In het Esperanto spreken we van transitivaj = overgankelijke en netransitivaj = onovergankelijke verboj. Let op! Een Esperantowerkwoord kan nooit op twee manieren gebruikt worden, zoals in het Nederlands.

De woorden turni = draaien, komenci = beginnen, rompi = breken zijn in het Esperanto 'transitivaj verboj' dus met lijdend voorwerp!

Esperanto Nederlands
Li turnas la radon. Hij draait het wiel.
La instruisto komencas la lecionon. De onderwijzer begint de les.
Mi rompis la glason. Ik brak het glas

Willen we deze werkwoorden onovergankelijk gebruiken dan kan dat met behulp van iĝi.
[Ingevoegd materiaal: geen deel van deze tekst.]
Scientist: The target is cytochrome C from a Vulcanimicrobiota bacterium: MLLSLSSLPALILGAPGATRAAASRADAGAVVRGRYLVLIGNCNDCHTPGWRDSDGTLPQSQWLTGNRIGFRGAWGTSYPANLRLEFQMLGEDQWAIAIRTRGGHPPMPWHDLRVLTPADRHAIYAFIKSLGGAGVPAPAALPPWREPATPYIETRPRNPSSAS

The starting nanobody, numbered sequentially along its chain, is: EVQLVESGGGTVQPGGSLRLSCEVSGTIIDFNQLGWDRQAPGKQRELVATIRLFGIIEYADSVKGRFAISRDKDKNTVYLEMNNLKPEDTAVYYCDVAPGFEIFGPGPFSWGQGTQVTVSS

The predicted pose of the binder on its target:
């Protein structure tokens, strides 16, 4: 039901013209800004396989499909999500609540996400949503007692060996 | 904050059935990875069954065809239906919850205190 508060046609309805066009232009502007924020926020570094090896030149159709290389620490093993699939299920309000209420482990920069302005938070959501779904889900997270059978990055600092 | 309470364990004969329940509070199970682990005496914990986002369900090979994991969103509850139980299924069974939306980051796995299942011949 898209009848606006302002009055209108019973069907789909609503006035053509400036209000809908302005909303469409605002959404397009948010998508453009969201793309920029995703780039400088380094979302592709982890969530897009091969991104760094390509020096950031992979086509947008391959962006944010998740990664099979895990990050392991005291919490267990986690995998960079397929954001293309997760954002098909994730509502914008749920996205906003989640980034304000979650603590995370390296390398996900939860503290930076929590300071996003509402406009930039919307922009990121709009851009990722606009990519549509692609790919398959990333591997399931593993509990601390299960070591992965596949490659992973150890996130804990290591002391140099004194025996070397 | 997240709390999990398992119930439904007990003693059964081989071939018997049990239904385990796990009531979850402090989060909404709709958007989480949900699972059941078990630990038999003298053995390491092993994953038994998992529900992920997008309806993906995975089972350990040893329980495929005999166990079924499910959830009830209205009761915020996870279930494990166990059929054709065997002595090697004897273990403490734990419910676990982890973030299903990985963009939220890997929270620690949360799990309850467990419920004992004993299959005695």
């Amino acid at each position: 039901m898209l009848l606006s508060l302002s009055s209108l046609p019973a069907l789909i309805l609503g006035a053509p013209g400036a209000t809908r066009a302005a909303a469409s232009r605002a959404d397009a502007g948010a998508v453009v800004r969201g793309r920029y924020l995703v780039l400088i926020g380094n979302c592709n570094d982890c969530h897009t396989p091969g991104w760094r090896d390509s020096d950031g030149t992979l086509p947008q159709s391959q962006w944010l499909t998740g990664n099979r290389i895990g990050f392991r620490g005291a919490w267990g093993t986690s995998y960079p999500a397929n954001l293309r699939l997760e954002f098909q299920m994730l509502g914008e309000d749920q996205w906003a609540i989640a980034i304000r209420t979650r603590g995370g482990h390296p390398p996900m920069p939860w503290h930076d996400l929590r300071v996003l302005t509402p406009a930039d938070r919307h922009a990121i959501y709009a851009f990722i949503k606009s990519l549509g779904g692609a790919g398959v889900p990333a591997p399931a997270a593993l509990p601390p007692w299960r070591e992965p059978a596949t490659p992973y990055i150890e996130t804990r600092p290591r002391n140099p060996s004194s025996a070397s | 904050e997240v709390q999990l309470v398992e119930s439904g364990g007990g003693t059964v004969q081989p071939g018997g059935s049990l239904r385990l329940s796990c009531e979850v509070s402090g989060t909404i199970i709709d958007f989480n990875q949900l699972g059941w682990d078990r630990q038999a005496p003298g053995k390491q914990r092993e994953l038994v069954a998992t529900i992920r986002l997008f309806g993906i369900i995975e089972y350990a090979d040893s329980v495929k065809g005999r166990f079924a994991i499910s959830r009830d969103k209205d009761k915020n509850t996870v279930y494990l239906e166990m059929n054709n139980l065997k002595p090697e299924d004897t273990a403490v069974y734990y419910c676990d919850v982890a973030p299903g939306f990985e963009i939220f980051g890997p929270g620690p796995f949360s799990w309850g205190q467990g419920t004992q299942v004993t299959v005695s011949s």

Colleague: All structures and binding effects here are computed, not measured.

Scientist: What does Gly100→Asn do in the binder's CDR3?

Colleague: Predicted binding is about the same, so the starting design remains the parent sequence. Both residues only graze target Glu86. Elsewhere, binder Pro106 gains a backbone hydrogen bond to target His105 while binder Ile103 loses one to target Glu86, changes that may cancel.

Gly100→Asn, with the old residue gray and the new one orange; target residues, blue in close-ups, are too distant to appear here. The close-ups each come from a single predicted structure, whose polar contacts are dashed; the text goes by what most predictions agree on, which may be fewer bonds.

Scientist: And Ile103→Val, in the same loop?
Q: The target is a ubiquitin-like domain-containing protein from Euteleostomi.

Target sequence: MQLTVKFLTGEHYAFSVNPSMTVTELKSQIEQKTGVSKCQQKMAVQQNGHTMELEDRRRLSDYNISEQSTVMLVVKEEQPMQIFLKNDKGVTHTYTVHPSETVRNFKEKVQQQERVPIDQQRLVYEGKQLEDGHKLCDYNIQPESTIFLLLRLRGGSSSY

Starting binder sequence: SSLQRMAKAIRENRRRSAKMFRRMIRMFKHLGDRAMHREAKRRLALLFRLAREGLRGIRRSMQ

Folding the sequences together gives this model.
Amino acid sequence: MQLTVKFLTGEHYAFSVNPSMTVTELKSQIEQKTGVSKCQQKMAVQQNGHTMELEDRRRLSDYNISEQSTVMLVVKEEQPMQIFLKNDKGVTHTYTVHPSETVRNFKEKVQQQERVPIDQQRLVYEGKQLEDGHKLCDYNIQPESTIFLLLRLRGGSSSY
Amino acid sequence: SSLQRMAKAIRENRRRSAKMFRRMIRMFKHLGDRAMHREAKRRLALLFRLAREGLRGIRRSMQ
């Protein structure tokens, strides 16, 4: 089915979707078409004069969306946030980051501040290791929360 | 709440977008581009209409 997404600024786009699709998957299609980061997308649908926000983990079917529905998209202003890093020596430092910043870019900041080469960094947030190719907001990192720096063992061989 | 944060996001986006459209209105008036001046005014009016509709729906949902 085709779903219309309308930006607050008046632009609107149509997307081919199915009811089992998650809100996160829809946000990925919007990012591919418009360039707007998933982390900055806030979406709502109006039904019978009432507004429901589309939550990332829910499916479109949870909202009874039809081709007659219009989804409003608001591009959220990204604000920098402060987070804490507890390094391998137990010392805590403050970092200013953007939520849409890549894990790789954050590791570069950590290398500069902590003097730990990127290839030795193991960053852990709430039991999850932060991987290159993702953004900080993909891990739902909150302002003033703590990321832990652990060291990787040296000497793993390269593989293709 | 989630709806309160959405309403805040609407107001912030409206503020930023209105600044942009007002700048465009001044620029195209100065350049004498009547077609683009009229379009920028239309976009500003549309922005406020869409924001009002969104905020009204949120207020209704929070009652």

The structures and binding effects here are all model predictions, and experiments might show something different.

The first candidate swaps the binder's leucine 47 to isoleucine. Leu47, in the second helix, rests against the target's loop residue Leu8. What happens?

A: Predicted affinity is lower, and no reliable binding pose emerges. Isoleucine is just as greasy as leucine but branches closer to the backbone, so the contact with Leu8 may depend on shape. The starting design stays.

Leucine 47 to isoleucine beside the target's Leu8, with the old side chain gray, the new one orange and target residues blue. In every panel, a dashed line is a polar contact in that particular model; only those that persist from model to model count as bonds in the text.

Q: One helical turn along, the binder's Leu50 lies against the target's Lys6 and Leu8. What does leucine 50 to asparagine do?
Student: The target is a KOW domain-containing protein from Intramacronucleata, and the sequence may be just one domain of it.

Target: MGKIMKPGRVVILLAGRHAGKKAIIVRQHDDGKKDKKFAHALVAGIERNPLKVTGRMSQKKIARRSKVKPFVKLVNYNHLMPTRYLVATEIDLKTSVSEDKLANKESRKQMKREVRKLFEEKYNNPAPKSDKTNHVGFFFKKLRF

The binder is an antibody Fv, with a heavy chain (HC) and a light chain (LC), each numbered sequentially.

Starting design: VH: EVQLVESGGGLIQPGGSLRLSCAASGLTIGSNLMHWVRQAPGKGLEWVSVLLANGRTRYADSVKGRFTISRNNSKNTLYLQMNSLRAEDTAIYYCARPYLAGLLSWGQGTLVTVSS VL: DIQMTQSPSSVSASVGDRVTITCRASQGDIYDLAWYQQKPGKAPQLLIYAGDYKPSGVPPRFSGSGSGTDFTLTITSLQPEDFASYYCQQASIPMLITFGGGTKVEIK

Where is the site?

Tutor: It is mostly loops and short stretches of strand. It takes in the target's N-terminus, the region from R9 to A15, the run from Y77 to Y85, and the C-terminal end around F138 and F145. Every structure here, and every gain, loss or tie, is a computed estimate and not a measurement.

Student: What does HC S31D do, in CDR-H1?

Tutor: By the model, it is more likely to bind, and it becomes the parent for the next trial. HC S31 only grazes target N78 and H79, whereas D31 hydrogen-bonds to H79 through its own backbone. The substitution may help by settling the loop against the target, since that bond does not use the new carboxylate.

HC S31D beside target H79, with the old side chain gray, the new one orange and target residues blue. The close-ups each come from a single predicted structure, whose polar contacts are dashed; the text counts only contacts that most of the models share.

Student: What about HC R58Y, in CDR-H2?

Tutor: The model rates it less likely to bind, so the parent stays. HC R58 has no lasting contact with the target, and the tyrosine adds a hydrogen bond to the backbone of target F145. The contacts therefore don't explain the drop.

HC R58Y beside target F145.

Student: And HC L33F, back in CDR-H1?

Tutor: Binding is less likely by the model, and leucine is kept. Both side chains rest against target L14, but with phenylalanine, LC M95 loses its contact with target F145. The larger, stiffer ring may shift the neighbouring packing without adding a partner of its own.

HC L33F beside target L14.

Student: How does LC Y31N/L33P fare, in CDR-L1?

La rado turniĝas. het wiel draait.
La leciono komenciĝas. de les begint.
La glaso rompiĝis. het glas brak.

Een 'netransitiva verbo' dat dus geen lijdend voorwerp kan hebben is bijvoorbeeld veni = komen zoals in La kuracisto venas = de dokter komt. Wil je het overgankelijk gebruiken, bijvoorbeeld in de zin: Wij laten de dokter komen, dan zet je daarvoor igi achter de stam van het werkwoord: Ni venigas la kuraciston = wij laten de dokter komen.

Nog enkele voorbeelden van onovergankelijke werkwoorden en hoe je die overgankelijk kunt maken:

De jas hangt.La mantelo pendas.
Hij hangt de jas op.Li pendigas la mantelon.
Het water kookt.La akvo bolas.
Ik kook het water.Mi boligas la akvon.
La cigno mortas.de zwaan sterft.
Ili mortigis la malamikojn.Zij doodden de vijanden.
La infano kuŝas en la lito.Het kind ligt in bed.
La patrino kuŝigas la infanon en la liton.De moeder legt het kind in bed.